ASSIGNMENT: The listing below holds pictures; exclude them. Return exactly the lines from the one with "Each mutant was" through the one with "E54N overlaid on".

RECORDS FOR THE EXERCISE:
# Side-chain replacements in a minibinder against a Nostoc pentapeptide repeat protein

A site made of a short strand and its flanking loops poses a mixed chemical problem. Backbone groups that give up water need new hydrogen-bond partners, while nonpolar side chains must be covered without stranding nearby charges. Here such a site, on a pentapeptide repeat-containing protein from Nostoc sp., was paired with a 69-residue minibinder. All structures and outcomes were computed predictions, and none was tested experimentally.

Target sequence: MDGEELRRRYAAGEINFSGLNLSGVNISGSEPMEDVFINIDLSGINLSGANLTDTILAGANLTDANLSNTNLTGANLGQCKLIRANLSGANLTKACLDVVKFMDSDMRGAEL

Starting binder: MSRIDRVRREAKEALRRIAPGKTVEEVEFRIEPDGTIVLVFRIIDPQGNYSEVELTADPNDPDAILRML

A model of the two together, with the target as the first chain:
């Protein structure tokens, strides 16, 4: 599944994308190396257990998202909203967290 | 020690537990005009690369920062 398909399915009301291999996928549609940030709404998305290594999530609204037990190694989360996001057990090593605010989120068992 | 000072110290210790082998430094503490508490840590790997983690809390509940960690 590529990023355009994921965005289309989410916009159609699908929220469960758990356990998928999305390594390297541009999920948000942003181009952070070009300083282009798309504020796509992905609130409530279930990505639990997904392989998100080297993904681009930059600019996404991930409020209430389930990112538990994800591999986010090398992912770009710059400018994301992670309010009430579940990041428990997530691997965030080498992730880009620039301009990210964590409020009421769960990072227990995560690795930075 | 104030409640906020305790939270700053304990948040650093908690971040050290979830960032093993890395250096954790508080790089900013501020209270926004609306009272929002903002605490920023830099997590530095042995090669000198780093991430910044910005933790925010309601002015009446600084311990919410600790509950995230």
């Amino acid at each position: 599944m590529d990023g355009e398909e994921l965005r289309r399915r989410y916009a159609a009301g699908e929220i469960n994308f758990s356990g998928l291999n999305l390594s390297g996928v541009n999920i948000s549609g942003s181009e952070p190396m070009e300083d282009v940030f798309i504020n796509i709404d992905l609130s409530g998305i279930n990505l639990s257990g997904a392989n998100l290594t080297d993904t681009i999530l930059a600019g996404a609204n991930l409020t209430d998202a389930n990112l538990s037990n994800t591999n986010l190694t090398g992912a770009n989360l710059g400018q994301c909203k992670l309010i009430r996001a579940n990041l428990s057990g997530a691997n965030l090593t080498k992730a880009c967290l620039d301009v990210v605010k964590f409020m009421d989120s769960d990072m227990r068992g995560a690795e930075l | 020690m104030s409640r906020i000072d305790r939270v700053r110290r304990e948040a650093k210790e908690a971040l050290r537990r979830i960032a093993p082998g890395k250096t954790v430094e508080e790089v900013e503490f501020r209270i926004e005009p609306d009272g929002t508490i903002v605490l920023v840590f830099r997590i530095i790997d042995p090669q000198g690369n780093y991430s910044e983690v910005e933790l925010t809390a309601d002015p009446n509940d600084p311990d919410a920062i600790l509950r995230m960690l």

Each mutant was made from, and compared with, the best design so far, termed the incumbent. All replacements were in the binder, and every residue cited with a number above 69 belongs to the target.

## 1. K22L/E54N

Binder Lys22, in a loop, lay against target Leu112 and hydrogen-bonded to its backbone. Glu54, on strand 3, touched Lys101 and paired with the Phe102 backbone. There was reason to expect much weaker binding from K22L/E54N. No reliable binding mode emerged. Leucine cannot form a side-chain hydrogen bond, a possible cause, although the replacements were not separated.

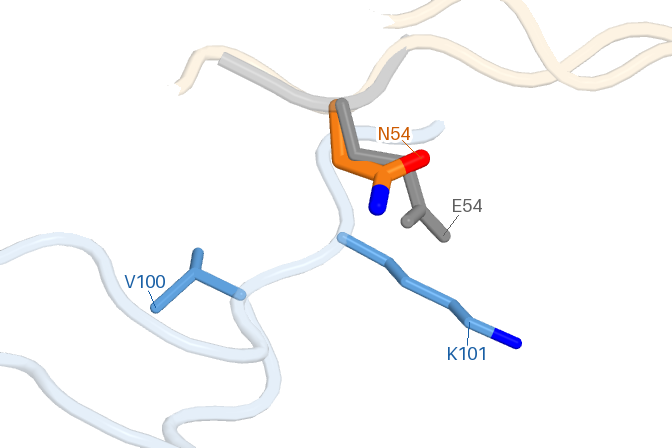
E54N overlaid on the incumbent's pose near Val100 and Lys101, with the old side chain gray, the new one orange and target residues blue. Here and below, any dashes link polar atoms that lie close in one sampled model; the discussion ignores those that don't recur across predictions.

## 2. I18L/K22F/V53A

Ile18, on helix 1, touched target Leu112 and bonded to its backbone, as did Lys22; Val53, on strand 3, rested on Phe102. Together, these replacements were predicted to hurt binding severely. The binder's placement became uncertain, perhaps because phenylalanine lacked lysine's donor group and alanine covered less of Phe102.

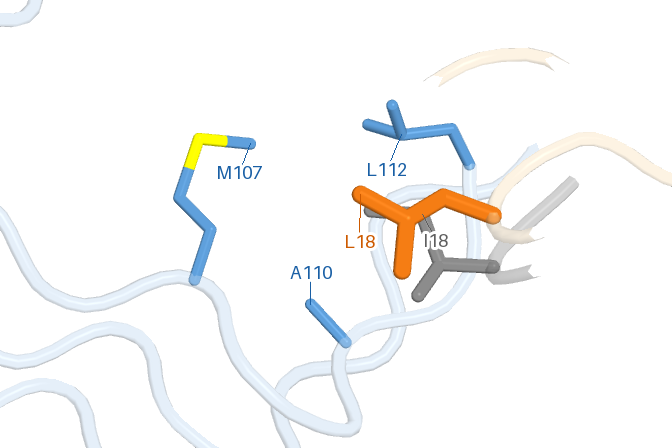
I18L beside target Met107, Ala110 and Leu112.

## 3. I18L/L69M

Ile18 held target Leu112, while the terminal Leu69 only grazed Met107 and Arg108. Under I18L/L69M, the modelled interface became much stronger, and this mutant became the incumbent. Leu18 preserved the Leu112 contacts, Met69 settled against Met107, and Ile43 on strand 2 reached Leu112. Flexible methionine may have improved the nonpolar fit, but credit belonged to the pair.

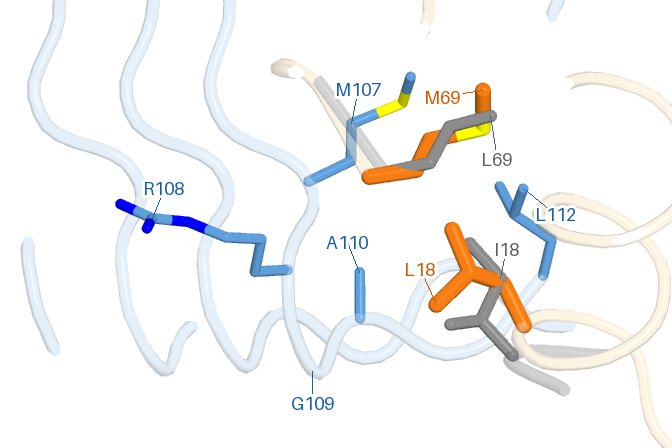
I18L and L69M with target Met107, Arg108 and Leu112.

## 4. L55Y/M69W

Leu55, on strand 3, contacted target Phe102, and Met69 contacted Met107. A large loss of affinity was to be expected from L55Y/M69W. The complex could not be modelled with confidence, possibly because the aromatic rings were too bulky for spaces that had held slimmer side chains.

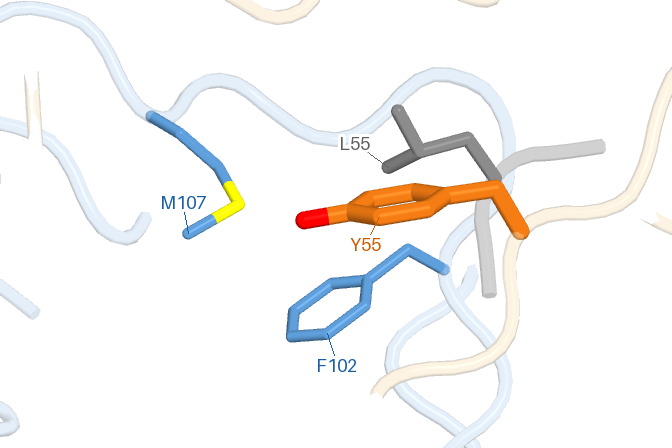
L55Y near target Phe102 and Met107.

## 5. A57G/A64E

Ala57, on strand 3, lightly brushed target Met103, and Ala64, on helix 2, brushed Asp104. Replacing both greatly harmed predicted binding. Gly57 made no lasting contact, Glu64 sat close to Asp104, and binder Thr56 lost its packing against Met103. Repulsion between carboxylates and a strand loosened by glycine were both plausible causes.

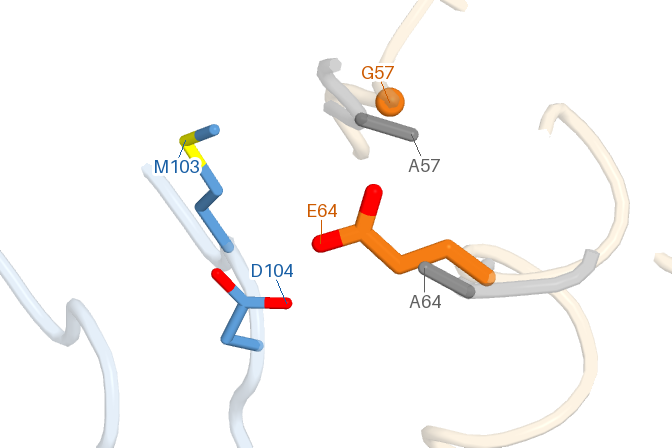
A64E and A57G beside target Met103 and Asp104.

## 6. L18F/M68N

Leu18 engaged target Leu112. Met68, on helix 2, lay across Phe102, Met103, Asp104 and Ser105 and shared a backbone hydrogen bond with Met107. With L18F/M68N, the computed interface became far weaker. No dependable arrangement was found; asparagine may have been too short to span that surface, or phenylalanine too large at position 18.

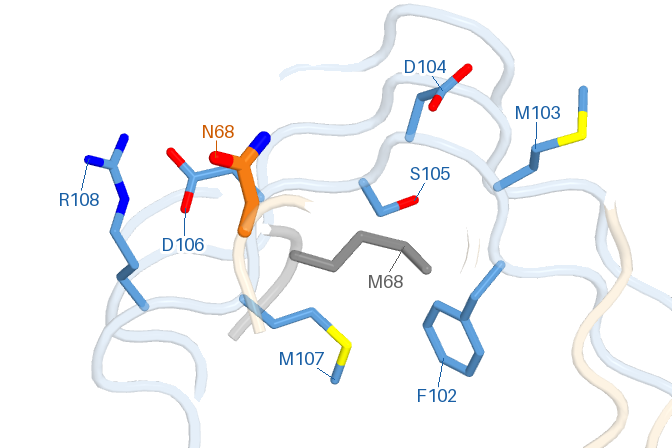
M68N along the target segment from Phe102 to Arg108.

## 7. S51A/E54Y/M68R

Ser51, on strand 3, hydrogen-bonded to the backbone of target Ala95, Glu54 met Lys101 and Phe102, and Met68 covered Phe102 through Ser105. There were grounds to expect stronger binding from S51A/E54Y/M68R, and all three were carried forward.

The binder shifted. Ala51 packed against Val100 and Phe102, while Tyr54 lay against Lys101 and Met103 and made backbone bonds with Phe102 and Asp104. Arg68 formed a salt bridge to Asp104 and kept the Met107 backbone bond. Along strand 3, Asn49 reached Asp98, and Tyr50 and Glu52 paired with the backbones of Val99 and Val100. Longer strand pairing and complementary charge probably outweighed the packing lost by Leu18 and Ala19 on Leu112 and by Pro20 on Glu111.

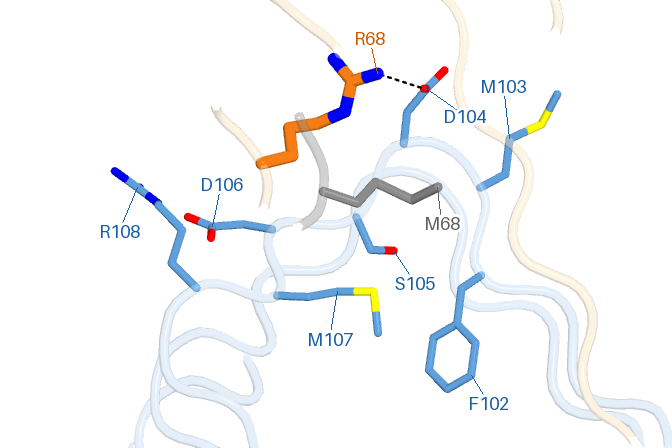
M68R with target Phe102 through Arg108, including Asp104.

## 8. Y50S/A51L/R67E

RESULT:
Each mutant was made from, and compared with, the best design so far, termed the incumbent. All replacements were in the binder, and every residue cited with a number above 69 belongs to the target.

## 1. K22L/E54N

Binder Lys22, in a loop, lay against target Leu112 and hydrogen-bonded to its backbone. Glu54, on strand 3, touched Lys101 and paired with the Phe102 backbone. There was reason to expect much weaker binding from K22L/E54N. No reliable binding mode emerged. Leucine cannot form a side-chain hydrogen bond, a possible cause, although the replacements were not separated.

E54N overlaid on the incumbent's pose near Val100 and Lys101, with the old side chain gray, the new one orange and target residues blue. Here and below, any dashes link polar atoms that lie close in one sampled model; the discussion ignores those that don't recur across predictions.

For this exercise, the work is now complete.